Required work:
From the records below, extract all the text exactly and leave the images behind.

Data for the task:

____________

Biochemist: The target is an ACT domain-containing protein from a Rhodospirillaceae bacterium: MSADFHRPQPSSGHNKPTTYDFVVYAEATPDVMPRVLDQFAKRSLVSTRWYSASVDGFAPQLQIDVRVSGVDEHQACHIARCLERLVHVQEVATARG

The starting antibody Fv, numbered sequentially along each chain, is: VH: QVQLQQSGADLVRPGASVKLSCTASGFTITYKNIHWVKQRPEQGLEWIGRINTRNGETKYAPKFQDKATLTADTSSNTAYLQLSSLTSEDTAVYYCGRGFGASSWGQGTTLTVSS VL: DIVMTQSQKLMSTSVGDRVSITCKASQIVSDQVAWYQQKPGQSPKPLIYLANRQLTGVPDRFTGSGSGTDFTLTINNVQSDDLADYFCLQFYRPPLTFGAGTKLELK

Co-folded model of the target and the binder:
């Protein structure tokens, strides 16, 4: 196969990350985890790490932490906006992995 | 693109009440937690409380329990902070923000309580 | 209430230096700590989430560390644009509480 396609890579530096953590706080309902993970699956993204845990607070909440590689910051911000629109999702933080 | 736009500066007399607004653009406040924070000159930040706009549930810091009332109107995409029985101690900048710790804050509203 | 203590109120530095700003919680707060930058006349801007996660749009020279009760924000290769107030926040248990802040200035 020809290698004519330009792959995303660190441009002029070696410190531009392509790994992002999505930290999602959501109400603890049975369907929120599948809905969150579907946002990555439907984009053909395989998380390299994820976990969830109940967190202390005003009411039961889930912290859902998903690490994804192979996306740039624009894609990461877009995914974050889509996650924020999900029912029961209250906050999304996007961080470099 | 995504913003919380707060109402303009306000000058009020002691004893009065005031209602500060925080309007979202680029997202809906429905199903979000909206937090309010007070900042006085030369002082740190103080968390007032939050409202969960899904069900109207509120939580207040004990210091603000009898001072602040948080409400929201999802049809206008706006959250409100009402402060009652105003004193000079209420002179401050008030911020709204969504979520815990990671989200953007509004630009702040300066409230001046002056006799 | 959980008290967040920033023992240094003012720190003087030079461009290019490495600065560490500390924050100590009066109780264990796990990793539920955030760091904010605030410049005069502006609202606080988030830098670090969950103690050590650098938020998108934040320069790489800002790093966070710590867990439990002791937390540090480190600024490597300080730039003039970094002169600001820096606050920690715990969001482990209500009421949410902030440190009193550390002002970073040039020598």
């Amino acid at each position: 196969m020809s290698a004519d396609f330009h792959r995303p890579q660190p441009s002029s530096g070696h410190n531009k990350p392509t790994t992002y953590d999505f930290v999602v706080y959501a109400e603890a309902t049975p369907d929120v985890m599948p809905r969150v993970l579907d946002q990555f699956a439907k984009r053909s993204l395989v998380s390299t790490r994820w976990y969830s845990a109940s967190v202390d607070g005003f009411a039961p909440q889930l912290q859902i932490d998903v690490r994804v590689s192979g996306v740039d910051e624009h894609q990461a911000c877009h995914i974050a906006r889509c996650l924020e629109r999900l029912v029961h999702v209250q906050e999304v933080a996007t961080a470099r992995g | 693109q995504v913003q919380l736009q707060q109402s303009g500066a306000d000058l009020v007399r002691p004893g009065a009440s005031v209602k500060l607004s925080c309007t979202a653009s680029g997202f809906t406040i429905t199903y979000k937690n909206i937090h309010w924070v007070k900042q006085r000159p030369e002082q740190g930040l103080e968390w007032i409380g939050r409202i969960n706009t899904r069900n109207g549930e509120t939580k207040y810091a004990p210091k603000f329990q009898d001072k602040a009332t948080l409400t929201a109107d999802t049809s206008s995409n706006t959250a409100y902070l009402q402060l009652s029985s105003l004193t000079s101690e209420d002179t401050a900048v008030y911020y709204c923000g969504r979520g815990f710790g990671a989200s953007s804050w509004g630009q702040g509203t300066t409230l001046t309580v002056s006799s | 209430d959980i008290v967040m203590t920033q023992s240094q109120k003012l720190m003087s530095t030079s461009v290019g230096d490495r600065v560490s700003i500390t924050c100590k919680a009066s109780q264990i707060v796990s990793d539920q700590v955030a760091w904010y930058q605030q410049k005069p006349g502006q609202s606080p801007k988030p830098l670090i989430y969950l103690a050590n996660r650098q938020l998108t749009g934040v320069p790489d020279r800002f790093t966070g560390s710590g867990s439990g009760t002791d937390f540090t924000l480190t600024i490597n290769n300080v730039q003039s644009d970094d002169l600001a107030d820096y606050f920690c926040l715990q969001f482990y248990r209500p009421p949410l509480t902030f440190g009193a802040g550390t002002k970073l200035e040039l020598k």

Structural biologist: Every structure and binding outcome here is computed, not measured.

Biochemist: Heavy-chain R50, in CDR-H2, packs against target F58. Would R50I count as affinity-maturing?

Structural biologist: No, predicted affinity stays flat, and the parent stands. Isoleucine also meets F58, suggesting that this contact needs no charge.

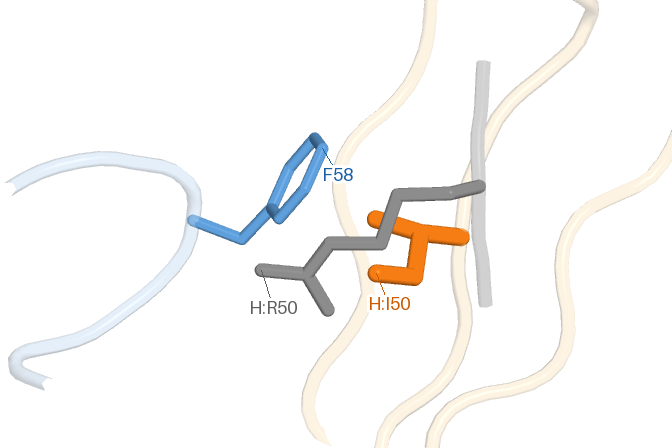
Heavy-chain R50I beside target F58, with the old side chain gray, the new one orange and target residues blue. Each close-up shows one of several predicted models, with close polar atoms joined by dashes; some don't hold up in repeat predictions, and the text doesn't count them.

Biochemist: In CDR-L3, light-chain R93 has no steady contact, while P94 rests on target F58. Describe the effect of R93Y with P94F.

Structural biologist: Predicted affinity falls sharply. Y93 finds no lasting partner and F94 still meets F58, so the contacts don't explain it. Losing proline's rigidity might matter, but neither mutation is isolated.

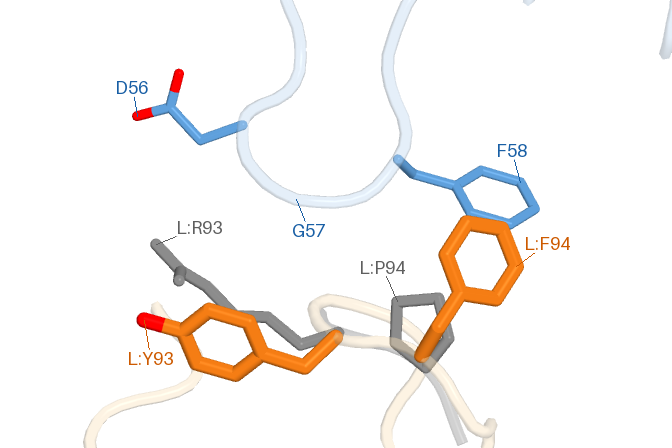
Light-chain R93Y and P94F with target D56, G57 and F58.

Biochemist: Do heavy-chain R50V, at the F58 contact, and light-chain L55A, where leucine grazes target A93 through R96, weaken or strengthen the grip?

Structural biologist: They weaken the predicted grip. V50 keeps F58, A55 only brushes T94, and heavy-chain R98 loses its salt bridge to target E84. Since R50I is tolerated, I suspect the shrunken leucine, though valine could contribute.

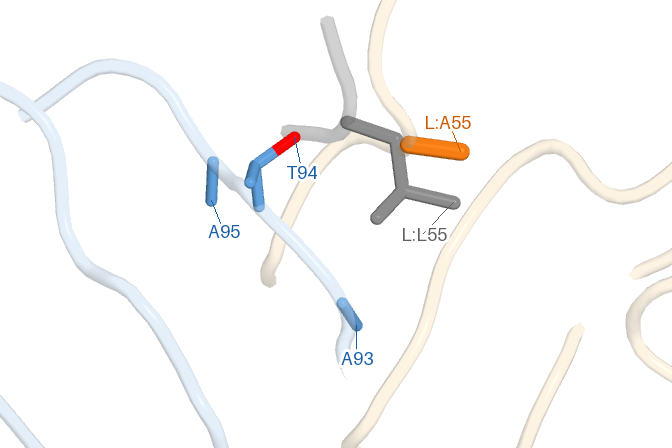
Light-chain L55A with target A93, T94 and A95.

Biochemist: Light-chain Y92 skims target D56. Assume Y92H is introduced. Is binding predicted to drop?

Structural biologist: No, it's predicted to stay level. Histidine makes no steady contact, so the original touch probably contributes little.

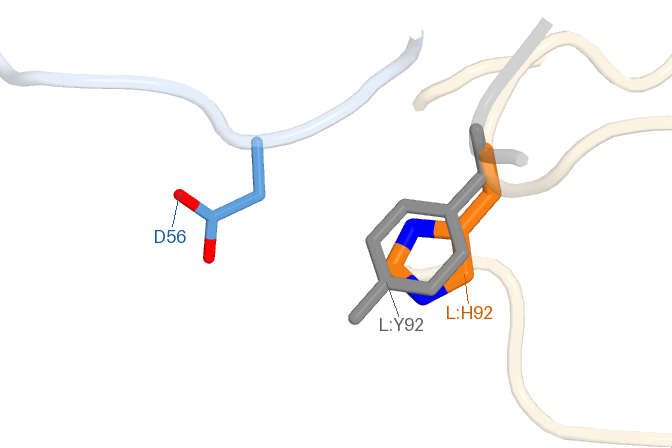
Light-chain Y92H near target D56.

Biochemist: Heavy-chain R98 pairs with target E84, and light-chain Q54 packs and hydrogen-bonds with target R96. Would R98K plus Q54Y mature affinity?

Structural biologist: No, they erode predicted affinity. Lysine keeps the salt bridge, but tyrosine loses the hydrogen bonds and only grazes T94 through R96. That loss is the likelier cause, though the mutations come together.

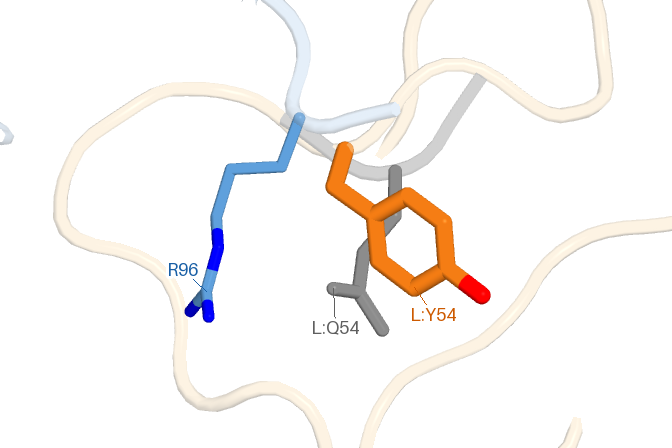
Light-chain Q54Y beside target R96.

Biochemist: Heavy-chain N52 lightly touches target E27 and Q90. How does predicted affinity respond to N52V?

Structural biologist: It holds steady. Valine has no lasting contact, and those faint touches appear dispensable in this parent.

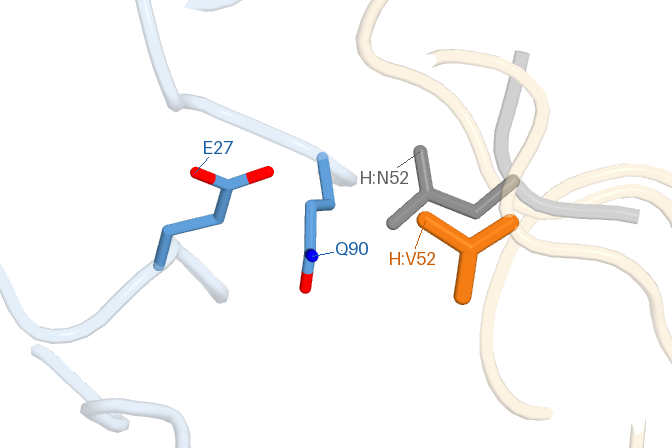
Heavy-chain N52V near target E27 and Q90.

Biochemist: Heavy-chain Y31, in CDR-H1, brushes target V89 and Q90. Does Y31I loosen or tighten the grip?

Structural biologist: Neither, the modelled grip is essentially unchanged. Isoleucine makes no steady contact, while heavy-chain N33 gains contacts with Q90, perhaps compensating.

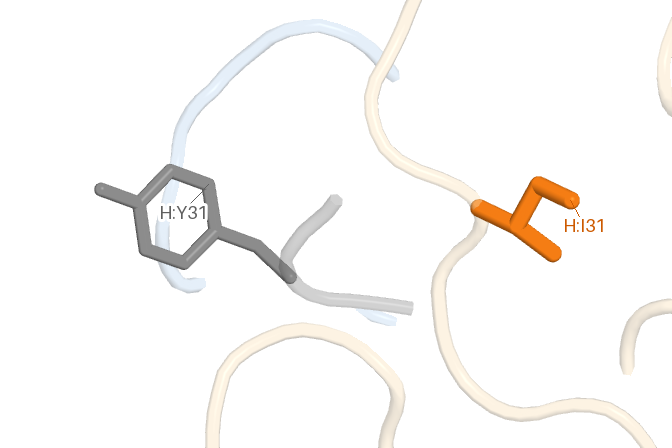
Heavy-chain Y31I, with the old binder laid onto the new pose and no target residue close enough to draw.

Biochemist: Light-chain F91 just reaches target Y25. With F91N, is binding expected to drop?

____________

Written solution:
Biochemist: The target is an ACT domain-containing protein from a Rhodospirillaceae bacterium: MSADFHRPQPSSGHNKPTTYDFVVYAEATPDVMPRVLDQFAKRSLVSTRWYSASVDGFAPQLQIDVRVSGVDEHQACHIARCLERLVHVQEVATARG

The starting antibody Fv, numbered sequentially along each chain, is: VH: QVQLQQSGADLVRPGASVKLSCTASGFTITYKNIHWVKQRPEQGLEWIGRINTRNGETKYAPKFQDKATLTADTSSNTAYLQLSSLTSEDTAVYYCGRGFGASSWGQGTTLTVSS VL: DIVMTQSQKLMSTSVGDRVSITCKASQIVSDQVAWYQQKPGQSPKPLIYLANRQLTGVPDRFTGSGSGTDFTLTINNVQSDDLADYFCLQFYRPPLTFGAGTKLELK

Co-folded model of the target and the binder:
């Protein structure tokens, strides 16, 4: 196969990350985890790490932490906006992995 | 693109009440937690409380329990902070923000309580 | 209430230096700590989430560390644009509480 396609890579530096953590706080309902993970699956993204845990607070909440590689910051911000629109999702933080 | 736009500066007399607004653009406040924070000159930040706009549930810091009332109107995409029985101690900048710790804050509203 | 203590109120530095700003919680707060930058006349801007996660749009020279009760924000290769107030926040248990802040200035 020809290698004519330009792959995303660190441009002029070696410190531009392509790994992002999505930290999602959501109400603890049975369907929120599948809905969150579907946002990555439907984009053909395989998380390299994820976990969830109940967190202390005003009411039961889930912290859902998903690490994804192979996306740039624009894609990461877009995914974050889509996650924020999900029912029961209250906050999304996007961080470099 | 995504913003919380707060109402303009306000000058009020002691004893009065005031209602500060925080309007979202680029997202809906429905199903979000909206937090309010007070900042006085030369002082740190103080968390007032939050409202969960899904069900109207509120939580207040004990210091603000009898001072602040948080409400929201999802049809206008706006959250409100009402402060009652105003004193000079209420002179401050008030911020709204969504979520815990990671989200953007509004630009702040300066409230001046002056006799 | 959980008290967040920033023992240094003012720190003087030079461009290019490495600065560490500390924050100590009066109780264990796990990793539920955030760091904010605030410049005069502006609202606080988030830098670090969950103690050590650098938020998108934040320069790489800002790093966070710590867990439990002791937390540090480190600024490597300080730039003039970094002169600001820096606050920690715990969001482990209500009421949410902030440190009193550390002002970073040039020598």
């Amino acid at each position: 196969m020809s290698a004519d396609f330009h792959r995303p890579q660190p441009s002029s530096g070696h410190n531009k990350p392509t790994t992002y953590d999505f930290v999602v706080y959501a109400e603890a309902t049975p369907d929120v985890m599948p809905r969150v993970l579907d946002q990555f699956a439907k984009r053909s993204l395989v998380s390299t790490r994820w976990y969830s845990a109940s967190v202390d607070g005003f009411a039961p909440q889930l912290q859902i932490d998903v690490r994804v590689s192979g996306v740039d910051e624009h894609q990461a911000c877009h995914i974050a906006r889509c996650l924020e629109r999900l029912v029961h999702v209250q906050e999304v933080a996007t961080a470099r992995g | 693109q995504v913003q919380l736009q707060q109402s303009g500066a306000d000058l009020v007399r002691p004893g009065a009440s005031v209602k500060l607004s925080c309007t979202a653009s680029g997202f809906t406040i429905t199903y979000k937690n909206i937090h309010w924070v007070k900042q006085r000159p030369e002082q740190g930040l103080e968390w007032i409380g939050r409202i969960n706009t899904r069900n109207g549930e509120t939580k207040y810091a004990p210091k603000f329990q009898d001072k602040a009332t948080l409400t929201a109107d999802t049809s206008s995409n706006t959250a409100y902070l009402q402060l009652s029985s105003l004193t000079s101690e209420d002179t401050a900048v008030y911020y709204c923000g969504r979520g815990f710790g990671a989200s953007s804050w509004g630009q702040g509203t300066t409230l001046t309580v002056s006799s | 209430d959980i008290v967040m203590t920033q023992s240094q109120k003012l720190m003087s530095t030079s461009v290019g230096d490495r600065v560490s700003i500390t924050c100590k919680a009066s109780q264990i707060v796990s990793d539920q700590v955030a760091w904010y930058q605030q410049k005069p006349g502006q609202s606080p801007k988030p830098l670090i989430y969950l103690a050590n996660r650098q938020l998108t749009g934040v320069p790489d020279r800002f790093t966070g560390s710590g867990s439990g009760t002791d937390f540090t924000l480190t600024i490597n290769n300080v730039q003039s644009d970094d002169l600001a107030d820096y606050f920690c926040l715990q969001f482990y248990r209500p009421p949410l509480t902030f440190g009193a802040g550390t002002k970073l200035e040039l020598k």

Structural biologist: Every structure and binding outcome here is computed, not measured.

Biochemist: Heavy-chain R50, in CDR-H2, packs against target F58. Would R50I count as affinity-maturing?

Structural biologist: No, predicted affinity stays flat, and the parent stands. Isoleucine also meets F58, suggesting that this contact needs no charge.

Heavy-chain R50I beside target F58, with the old side chain gray, the new one orange and target residues blue. Each close-up shows one of several predicted models, with close polar atoms joined by dashes; some don't hold up in repeat predictions, and the text doesn't count them.

Biochemist: In CDR-L3, light-chain R93 has no steady contact, while P94 rests on target F58. Describe the effect of R93Y with P94F.

Structural biologist: Predicted affinity falls sharply. Y93 finds no lasting partner and F94 still meets F58, so the contacts don't explain it. Losing proline's rigidity might matter, but neither mutation is isolated.

Light-chain R93Y and P94F with target D56, G57 and F58.

Biochemist: Do heavy-chain R50V, at the F58 contact, and light-chain L55A, where leucine grazes target A93 through R96, weaken or strengthen the grip?

Structural biologist: They weaken the predicted grip. V50 keeps F58, A55 only brushes T94, and heavy-chain R98 loses its salt bridge to target E84. Since R50I is tolerated, I suspect the shrunken leucine, though valine could contribute.

Light-chain L55A with target A93, T94 and A95.

Biochemist: Light-chain Y92 skims target D56. Assume Y92H is introduced. Is binding predicted to drop?

Structural biologist: No, it's predicted to stay level. Histidine makes no steady contact, so the original touch probably contributes little.

Light-chain Y92H near target D56.

Biochemist: Heavy-chain R98 pairs with target E84, and light-chain Q54 packs and hydrogen-bonds with target R96. Would R98K plus Q54Y mature affinity?

Structural biologist: No, they erode predicted affinity. Lysine keeps the salt bridge, but tyrosine loses the hydrogen bonds and only grazes T94 through R96. That loss is the likelier cause, though the mutations come together.

Light-chain Q54Y beside target R96.

Biochemist: Heavy-chain N52 lightly touches target E27 and Q90. How does predicted affinity respond to N52V?

Structural biologist: It holds steady. Valine has no lasting contact, and those faint touches appear dispensable in this parent.

Heavy-chain N52V near target E27 and Q90.

Biochemist: Heavy-chain Y31, in CDR-H1, brushes target V89 and Q90. Does Y31I loosen or tighten the grip?

Structural biologist: Neither, the modelled grip is essentially unchanged. Isoleucine makes no steady contact, while heavy-chain N33 gains contacts with Q90, perhaps compensating.

Heavy-chain Y31I, with the old binder laid onto the new pose and no target residue close enough to draw.

Biochemist: Light-chain F91 just reaches target Y25. With F91N, is binding expected to drop?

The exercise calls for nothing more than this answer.